Yu X H, Zhang Y S, He Z Y
Department of Radio Engineering, Southeast University, Nanjing, P. R. China.
IEEE Trans Biomed Eng. 1994 Nov;41(11):1072-82. doi: 10.1109/10.335845.
A peak component latency-corrected average (PC-LCA) method consisting of three steps is presented for estimating the evoked potentials (EP) in the human brain. The present PC-LCA is essentially an alternative version of the original LCA method developed by McGillem et al. It first uses a time-varying adaptive filter as a preprocessor to suppress the ongoing EEG and to enhance the EP. Then, the statistics of mean latencies and amplitudes of the EP peak components are estimated by a peak detection and alignment procedure. The final waveform estimate is obtained by superimposing the estimated mean peak components on background information and subsequently fitting a truncated Fourier series using the fast Fourier transform (FFT). Consistent estimates of the EP peak component information are established based on asymptotic analysis of the PC-LCA. Finally, real-time implementation of the PC-LCA is considered, and the superior performance of the PC-LCA method is confirmed by detailed numerical results.

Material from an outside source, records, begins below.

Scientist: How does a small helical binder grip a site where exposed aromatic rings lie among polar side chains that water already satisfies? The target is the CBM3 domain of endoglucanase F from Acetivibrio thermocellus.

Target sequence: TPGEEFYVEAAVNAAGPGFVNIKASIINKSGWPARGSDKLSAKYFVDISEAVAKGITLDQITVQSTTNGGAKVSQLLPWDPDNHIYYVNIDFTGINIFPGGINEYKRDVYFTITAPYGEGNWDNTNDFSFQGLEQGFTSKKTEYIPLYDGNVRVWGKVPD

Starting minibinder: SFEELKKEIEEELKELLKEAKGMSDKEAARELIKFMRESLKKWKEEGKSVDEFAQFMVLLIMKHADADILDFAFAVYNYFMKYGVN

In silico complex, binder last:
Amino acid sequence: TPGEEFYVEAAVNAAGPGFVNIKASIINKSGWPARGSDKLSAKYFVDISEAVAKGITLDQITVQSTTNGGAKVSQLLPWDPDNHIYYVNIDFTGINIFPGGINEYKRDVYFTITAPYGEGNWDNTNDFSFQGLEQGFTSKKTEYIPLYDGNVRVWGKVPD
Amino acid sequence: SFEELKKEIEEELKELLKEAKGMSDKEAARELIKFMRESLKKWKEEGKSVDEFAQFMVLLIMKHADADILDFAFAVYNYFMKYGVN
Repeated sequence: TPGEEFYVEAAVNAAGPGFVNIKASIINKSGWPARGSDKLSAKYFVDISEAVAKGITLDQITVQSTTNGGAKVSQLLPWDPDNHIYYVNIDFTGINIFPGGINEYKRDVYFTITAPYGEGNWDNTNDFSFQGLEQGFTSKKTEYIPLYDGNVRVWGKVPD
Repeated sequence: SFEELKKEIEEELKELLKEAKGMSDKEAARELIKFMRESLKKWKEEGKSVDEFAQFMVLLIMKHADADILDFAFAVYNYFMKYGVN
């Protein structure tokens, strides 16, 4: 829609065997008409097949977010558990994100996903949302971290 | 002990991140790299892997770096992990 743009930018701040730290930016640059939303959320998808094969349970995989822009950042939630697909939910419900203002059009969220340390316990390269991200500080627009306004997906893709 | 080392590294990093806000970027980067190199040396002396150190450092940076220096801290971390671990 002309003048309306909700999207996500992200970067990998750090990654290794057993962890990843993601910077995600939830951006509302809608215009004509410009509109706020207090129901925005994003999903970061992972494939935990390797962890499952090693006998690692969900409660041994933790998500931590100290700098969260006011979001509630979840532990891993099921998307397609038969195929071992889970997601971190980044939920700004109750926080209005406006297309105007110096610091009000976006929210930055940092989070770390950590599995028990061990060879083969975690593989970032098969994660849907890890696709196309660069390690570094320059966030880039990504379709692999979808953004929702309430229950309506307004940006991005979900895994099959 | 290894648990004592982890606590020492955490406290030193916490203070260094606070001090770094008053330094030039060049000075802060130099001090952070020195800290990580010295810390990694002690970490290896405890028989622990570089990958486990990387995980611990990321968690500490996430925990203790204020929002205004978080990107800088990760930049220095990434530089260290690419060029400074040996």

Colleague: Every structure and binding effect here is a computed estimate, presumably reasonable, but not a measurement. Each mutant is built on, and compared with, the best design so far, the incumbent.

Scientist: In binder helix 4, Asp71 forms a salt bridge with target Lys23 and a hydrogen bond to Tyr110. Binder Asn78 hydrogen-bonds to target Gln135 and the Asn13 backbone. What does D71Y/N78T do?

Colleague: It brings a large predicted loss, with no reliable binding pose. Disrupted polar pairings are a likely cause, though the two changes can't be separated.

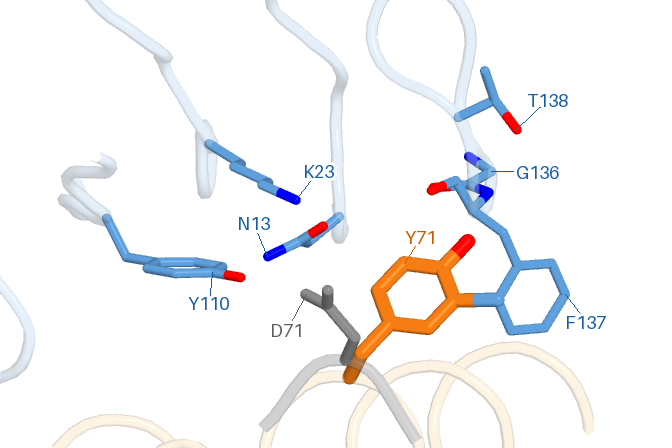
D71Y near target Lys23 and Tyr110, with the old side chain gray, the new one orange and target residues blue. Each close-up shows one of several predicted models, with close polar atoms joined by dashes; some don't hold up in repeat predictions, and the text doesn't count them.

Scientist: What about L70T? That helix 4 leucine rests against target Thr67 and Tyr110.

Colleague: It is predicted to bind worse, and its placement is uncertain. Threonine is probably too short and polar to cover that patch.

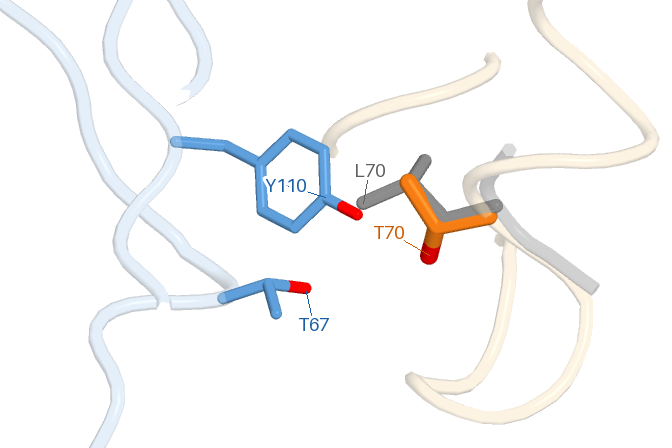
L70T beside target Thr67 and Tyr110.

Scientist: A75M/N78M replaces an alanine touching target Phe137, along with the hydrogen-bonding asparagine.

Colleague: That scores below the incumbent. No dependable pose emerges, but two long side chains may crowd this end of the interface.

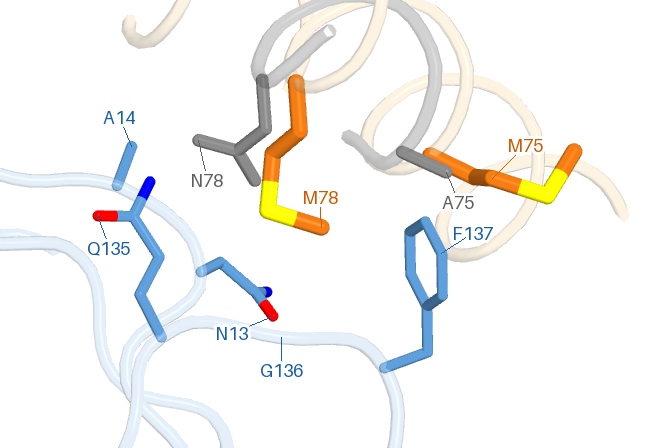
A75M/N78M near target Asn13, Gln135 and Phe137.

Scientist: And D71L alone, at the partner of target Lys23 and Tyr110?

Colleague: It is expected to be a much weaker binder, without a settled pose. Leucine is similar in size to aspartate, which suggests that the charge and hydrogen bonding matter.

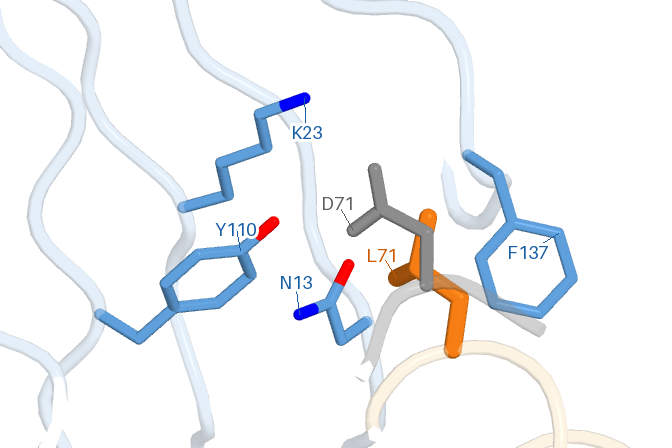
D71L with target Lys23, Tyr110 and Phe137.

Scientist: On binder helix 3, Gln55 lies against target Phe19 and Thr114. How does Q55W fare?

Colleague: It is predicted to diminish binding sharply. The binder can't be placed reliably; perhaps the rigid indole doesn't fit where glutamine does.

本文提出了一种由三个步骤组成的峰值成分潜伏期校正平均法(PC-LCA),用于估计人脑的诱发电位(EP)。当前的PC-LCA本质上是McGillem等人开发的原始LCA方法的一个替代版本。它首先使用一个时变自适应滤波器作为预处理器,以抑制持续的脑电图并增强EP。然后,通过峰值检测和对齐程序估计EP峰值成分的平均潜伏期和振幅的统计量。最终的波形估计是通过将估计的平均峰值成分叠加在背景信息上,随后使用快速傅里叶变换(FFT)拟合截断傅里叶级数获得的。基于PC-LCA的渐近分析建立了EP峰值成分信息的一致估计。最后,考虑了PC-LCA的实时实现,详细的数值结果证实了PC-LCA方法的优越性能。